England Football Team

It's a bit ironic that the England soccer team, although always considered one of the toughest in any competition they take part in, only has one trophy to boast with on the World Cup and European Cup stages. Oftentimes, the England soccer team was compared to the Spanish one, who always had enormously talented players in the squad, but didn't get a lot of silverware in its century-old existence.
But the English fans sob over this fact enough as it is, so let's leave that part of England's soccer team behind and focus on its good parts. Like I said earlier, it's still a tough competitor in any competition, but somehow it seems luck always runs out for them when needed the most.
Almost all of England's knock outs from European or World Cups in the past 2 decades were marked by a controversy or a full fledged scandal. But before getting here, let's take a short look inside a more romantic period of time for soccer and see how the England national soccer team evolved throughout time.
England Soccer Team – Early Period
With soccer being "professionalized" in England as of 1863 when the Football Association was formed and the "Laws of the Game" constitution written, England almost immediately formed a national squad from the various teams around London and the entire country, who were already playing semi-professional matches for a few decades. Actually, the English national team is the oldest in the World, alongside the Scottish one.
The two teams "debuted" together, as they played their first match against one another in 1872, starting what would be known as an extremely long rivalry.

England Soccer Team – Lost Opportunities
By the start of the 20th century, FIFA had already formed throughout Europe and was acting as the dominating organization relating to soccer.
England joined FIFA and their rules in 1906, but the relationship between the more conservatory Football Association and the ever changing FIFA resulted in England's departure in 1928.After the Second World War, FIFA was also acting towards reuniting Europe through soccer and the England soccer team re-joined the organization.
However in the time spent outside of FIFA, England was ineligible to play in three World Cups, the ones from 1930, 1934 and 1938. Many speculate that, having a very powerful team back then, the English national soccer team could have easily won the World Cup and have a heavier trophy room now.
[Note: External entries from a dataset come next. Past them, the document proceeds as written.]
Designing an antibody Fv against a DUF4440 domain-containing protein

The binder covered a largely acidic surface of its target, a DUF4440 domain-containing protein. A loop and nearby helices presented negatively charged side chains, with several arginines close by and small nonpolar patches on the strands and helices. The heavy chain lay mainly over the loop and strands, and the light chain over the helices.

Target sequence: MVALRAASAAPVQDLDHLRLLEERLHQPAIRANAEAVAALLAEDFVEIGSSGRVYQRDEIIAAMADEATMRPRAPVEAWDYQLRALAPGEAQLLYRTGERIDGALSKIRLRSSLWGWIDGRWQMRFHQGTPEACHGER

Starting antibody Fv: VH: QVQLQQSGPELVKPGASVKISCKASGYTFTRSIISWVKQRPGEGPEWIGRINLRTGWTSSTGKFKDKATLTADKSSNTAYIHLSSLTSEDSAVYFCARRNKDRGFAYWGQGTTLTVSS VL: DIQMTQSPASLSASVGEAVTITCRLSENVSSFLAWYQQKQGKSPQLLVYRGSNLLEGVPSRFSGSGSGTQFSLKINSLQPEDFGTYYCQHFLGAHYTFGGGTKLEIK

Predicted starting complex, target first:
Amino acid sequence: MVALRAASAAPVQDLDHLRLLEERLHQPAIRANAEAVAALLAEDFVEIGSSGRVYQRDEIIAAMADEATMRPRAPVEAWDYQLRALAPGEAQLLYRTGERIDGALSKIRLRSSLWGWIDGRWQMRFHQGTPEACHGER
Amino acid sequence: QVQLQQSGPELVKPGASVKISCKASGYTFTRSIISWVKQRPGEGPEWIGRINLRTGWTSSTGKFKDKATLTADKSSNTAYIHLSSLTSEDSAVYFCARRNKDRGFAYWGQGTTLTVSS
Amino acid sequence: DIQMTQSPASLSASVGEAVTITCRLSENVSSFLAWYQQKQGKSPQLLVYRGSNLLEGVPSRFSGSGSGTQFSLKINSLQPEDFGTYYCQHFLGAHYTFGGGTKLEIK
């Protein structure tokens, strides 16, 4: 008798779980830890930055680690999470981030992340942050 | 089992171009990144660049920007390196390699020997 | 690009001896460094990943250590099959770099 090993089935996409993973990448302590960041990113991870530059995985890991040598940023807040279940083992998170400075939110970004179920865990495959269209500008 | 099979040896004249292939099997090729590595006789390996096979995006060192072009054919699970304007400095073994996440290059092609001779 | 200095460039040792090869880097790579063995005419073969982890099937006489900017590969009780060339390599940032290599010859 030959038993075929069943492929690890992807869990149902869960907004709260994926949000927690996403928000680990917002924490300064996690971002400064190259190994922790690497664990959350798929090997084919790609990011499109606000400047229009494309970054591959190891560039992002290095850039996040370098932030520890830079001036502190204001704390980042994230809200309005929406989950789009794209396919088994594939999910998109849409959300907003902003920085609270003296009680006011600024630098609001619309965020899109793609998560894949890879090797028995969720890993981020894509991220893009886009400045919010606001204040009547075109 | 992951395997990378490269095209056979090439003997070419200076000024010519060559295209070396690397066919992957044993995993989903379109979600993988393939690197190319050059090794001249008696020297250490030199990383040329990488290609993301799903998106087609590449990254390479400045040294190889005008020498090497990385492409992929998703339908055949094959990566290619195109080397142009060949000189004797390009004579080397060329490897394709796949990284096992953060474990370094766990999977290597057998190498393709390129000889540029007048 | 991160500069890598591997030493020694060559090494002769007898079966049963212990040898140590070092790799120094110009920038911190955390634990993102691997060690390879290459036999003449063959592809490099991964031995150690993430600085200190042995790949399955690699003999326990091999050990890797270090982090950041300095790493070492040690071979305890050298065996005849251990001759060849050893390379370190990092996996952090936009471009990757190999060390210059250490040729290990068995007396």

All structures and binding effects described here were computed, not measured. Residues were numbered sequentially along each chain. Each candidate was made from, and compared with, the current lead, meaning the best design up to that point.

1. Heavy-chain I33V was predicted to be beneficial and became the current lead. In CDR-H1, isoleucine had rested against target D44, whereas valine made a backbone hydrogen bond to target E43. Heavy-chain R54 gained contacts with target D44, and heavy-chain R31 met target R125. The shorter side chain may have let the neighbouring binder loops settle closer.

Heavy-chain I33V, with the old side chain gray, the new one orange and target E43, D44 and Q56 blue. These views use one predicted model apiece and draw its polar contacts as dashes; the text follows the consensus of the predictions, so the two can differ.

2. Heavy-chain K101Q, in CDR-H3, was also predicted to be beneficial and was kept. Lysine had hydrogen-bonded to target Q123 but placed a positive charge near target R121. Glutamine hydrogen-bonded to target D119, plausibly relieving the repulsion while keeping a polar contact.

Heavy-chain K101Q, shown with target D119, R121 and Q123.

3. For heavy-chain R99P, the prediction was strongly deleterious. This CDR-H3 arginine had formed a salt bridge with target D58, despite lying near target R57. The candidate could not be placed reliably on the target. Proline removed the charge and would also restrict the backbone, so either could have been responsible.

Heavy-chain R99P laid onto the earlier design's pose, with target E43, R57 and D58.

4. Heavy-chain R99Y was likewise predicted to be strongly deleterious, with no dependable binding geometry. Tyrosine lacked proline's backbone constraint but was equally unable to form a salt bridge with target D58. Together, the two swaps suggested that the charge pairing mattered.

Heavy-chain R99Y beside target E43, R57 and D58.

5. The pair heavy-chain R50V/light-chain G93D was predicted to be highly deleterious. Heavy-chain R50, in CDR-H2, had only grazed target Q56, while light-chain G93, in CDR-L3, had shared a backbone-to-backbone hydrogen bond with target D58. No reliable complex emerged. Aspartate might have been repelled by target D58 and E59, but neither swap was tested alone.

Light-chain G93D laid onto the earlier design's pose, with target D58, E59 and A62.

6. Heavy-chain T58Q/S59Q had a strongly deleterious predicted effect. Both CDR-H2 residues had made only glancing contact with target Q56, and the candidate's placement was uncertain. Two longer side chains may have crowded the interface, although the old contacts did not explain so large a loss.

England Soccer Team – 1966 World Cup - Expectations
England's comeback to FIFA also brought up expectation of success, but 4 consecutive World Cups, starting with the one in 1950 in Brazil, they did not manage to get a trophy nor even a final. When it was announced that England will host the World Cup in 1966, the failing hopes of the fans were lit up again, especially that England had a powerful team at that point.
With players such as Geoff Hurst, Bobby Charlton, Roger Hunt or Martin Peters in the England soccer team, these expectations proved not to be in vain, as England managed to top a group stage with 3 tough teams: Uruguay, France and Mexico.
In the quarters, they met a surprisingly strong Argentina team, who they barely bested 1-0, then went on to face what was becoming many a specialist's favorite in the tournament, Portugal. Lead by Eusebio, Portugal proved to be a tough nut to crack for the home side, but England eventually won 2-1, both goals being scored by Bobby Charlton.
England Soccer Team – 1966 World Cup - The Final
Then came the dramatic final, played on the "cathedral of soccer", the Wembley Stadium, against a pragmatic and very modern West Germany side lead by Franz Beckenbauer. The Germans were not hindered by the 80,000 English fans cheering for their team and managed to score early, Haller finding the net in the 12th minute.
However, Geoff Hurst would bring the air back in the fans lungs 6 minutes later, as he got the equalizer. Both teams cancelled each other out, until Martin Peters struck what was thought of as a decisive goal, in the 78th minute, but knowing the Germans and their strength of will, it was only to be expected that they equalize and that they did 2 minutes before the final whistle, bringing agony in the hearts of the English national soccer team's fans.
Back then, Extra Time had no additional rules, so another full 30 minutes of hope were in place for them.
Although Franz Beckenbauer's side was admirable in their fight, they proved no match for Geoff Hurst, who played the performance of his life on that particular day. His shot found the post in the 98th minute, but it swirled down past the goal line, then came back onto the pitch and the referee awarded a controversial goal.
Many would have still doubted England's soccer team and its success in 1966, due to this controversial goal, if not for another strike from Geoff Hurst, 1 minute before the end of Extra Time, when he dribbled through a shocked German defense and scored his hattrick of the day, triggering an outburst of crowd onto the pitch.